Students used the venture capital to sell cookies, run raffles, make jewelry, and more. They chose to donate to charities and organizations like St. Jude Children's Research Hospital, Berkshire Humane Society and Toys for Tots.

"Teaching them that because they have so much and they're so blessed, recognizing that not everybody in the community has as much, maybe not even in the world," said Newton. "Some of our organizations were close to home. Others were bigger hospitals, and most of our organizations had to do with helping the sick or the elderly, soldiers, people in need."

Once they have finished and presented their projects, the students write an essay on what they did and how it makes them feel.

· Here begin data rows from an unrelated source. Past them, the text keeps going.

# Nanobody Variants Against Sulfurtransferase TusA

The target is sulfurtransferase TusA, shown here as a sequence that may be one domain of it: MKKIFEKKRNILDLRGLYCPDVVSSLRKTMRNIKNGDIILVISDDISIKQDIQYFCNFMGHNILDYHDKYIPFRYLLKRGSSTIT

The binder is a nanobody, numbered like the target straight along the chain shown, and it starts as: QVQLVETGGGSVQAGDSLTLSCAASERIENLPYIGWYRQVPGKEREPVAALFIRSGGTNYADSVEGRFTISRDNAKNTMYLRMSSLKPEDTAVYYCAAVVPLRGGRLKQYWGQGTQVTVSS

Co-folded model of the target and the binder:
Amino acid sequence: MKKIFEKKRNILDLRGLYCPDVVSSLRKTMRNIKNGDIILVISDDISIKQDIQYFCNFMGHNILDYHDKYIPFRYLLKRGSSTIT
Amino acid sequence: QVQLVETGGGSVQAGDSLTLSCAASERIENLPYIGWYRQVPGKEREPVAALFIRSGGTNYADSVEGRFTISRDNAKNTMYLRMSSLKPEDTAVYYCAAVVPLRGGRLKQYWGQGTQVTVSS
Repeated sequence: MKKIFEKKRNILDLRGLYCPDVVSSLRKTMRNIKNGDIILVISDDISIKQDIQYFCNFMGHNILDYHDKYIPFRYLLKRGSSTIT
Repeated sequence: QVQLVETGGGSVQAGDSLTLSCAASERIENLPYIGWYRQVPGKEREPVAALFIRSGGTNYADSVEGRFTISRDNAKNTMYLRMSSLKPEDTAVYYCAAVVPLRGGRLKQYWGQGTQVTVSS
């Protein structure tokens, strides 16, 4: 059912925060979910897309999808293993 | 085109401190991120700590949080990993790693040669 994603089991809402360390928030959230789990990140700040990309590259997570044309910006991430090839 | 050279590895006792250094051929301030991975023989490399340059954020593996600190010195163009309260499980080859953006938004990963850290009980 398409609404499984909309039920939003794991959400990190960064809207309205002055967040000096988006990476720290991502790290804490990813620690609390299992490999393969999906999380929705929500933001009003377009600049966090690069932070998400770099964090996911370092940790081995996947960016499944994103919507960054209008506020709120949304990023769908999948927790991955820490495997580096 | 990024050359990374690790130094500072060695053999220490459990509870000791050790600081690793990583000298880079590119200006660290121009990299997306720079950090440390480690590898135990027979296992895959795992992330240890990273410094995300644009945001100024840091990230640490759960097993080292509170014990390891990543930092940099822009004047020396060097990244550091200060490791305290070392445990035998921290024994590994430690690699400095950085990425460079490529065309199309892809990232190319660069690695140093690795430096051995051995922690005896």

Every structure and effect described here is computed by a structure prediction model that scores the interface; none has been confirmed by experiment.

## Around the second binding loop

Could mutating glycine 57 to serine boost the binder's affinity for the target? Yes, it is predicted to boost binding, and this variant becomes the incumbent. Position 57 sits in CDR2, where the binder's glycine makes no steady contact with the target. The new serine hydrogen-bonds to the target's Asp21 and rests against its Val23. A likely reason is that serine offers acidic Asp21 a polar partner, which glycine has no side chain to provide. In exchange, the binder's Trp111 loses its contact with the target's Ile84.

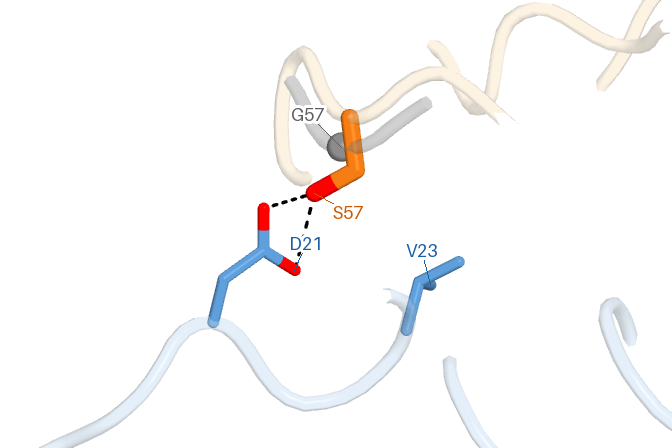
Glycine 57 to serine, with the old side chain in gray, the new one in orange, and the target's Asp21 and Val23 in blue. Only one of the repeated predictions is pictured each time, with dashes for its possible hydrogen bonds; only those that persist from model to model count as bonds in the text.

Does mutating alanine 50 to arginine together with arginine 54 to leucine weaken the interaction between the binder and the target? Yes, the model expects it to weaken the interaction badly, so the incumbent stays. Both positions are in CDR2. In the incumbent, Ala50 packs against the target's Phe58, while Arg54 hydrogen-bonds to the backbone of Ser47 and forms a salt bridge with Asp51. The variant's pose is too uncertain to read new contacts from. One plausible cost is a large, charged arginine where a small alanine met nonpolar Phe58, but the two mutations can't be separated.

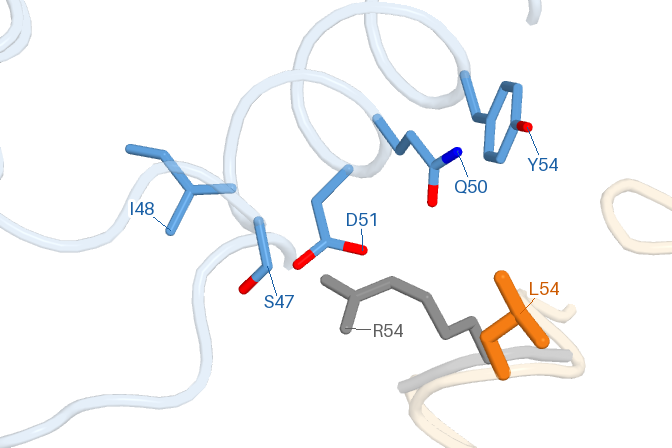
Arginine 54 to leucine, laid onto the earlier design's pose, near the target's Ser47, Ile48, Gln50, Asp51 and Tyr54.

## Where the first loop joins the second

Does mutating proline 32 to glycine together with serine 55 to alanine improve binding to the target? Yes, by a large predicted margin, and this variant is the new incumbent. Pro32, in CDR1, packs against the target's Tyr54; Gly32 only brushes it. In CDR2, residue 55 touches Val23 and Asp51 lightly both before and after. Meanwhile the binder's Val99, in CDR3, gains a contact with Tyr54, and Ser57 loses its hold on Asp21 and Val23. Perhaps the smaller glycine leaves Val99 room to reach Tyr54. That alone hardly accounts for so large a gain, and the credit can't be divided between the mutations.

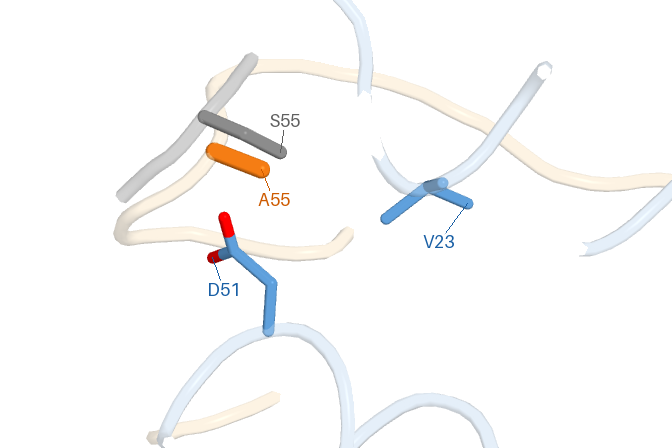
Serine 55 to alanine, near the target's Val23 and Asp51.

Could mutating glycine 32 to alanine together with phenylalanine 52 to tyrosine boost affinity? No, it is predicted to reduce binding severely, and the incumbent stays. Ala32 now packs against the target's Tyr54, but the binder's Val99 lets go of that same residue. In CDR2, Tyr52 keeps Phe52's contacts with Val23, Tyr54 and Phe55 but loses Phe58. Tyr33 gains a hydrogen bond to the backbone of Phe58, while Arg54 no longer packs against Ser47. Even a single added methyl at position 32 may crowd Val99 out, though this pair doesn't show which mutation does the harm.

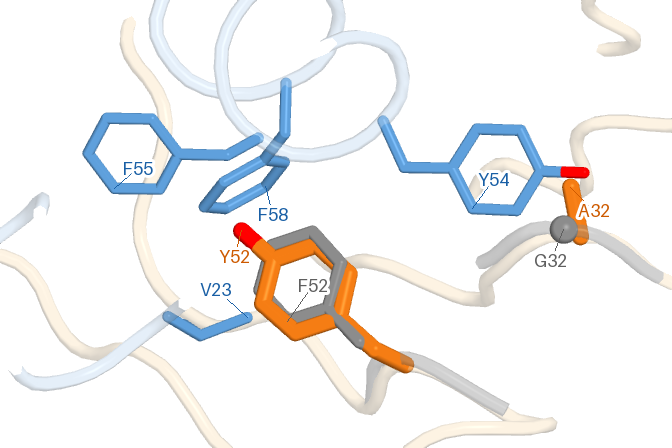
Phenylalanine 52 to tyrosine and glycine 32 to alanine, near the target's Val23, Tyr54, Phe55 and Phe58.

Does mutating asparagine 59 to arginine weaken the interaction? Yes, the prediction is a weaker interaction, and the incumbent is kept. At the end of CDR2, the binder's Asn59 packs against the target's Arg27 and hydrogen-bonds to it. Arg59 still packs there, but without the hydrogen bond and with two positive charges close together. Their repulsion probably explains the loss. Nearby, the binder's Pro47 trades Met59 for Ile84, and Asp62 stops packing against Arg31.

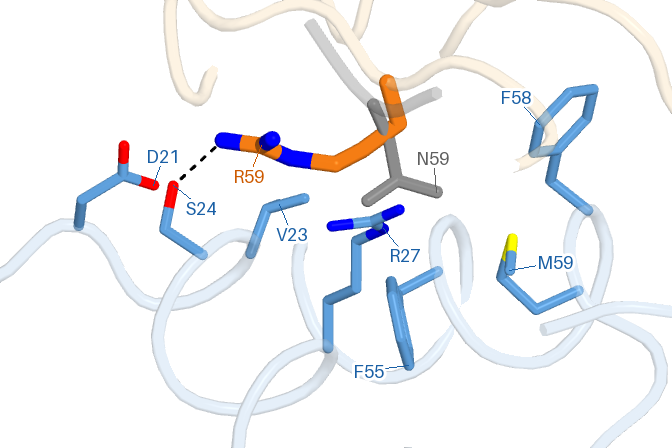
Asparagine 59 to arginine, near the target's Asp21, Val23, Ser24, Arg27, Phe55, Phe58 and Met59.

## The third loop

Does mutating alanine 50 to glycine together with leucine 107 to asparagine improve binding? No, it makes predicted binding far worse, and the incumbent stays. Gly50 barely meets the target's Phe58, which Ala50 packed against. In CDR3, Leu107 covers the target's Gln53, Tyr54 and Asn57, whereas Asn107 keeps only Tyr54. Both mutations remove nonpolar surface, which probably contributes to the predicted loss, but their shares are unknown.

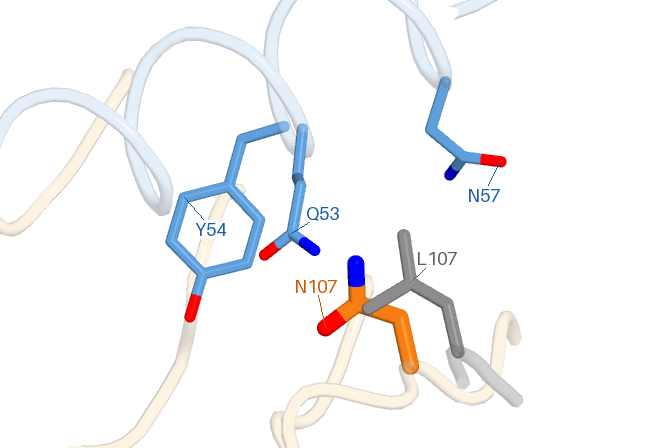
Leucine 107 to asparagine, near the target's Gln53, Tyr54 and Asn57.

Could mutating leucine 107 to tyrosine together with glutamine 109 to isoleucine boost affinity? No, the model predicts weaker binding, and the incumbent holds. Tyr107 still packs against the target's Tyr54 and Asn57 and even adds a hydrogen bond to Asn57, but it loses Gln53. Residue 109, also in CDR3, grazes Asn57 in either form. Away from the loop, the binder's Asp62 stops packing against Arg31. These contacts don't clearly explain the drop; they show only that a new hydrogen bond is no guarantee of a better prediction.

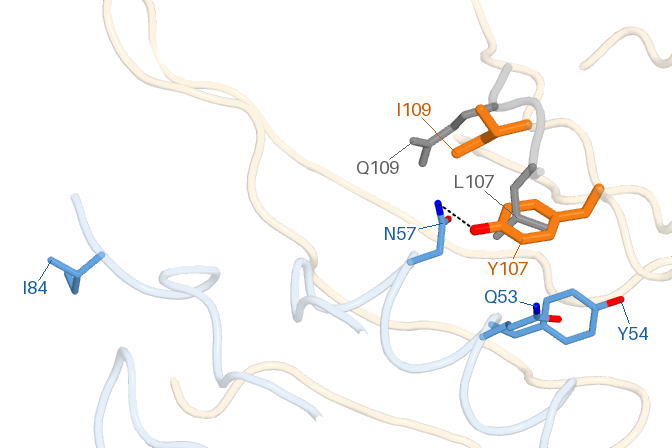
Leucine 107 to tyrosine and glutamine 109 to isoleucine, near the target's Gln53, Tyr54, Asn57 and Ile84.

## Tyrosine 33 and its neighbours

"So the essay was about the project, what they decided to do, how they raised more money," Newton said. "And now that the project is over, this week, we're writing about how they feel about themselves and we've heard everything from I feel good about myself to this has changed me."

Sandra Kisselbrock raised $470 for St. Jude's by selling homemade cookies.

"It made me feel amazing and happy to help children during the holiday season," she said.

Gavin Burke chose to donate to the Soldier On Food Pantry. He shoveled snow to earn money to buy the food.

"Because they helped. They used to fight for our country and used to help protect us from other countries invading our land and stuff," he said.

Desiree Brignoni-Lay chose to donate to Toys for Tots and bought toys with the $123 she raised.

Luke Tekin raised $225 for the Berkshire Humane Society by selling raffle tickets for a basket of instant hot chocolate and homemade ricotta cookies because he wanted to help the animals.

"Because animals over, like I'm pretty sure, over 1,000 animals are abandoned each year, he said. "So I really want that to go down and people to adopt them."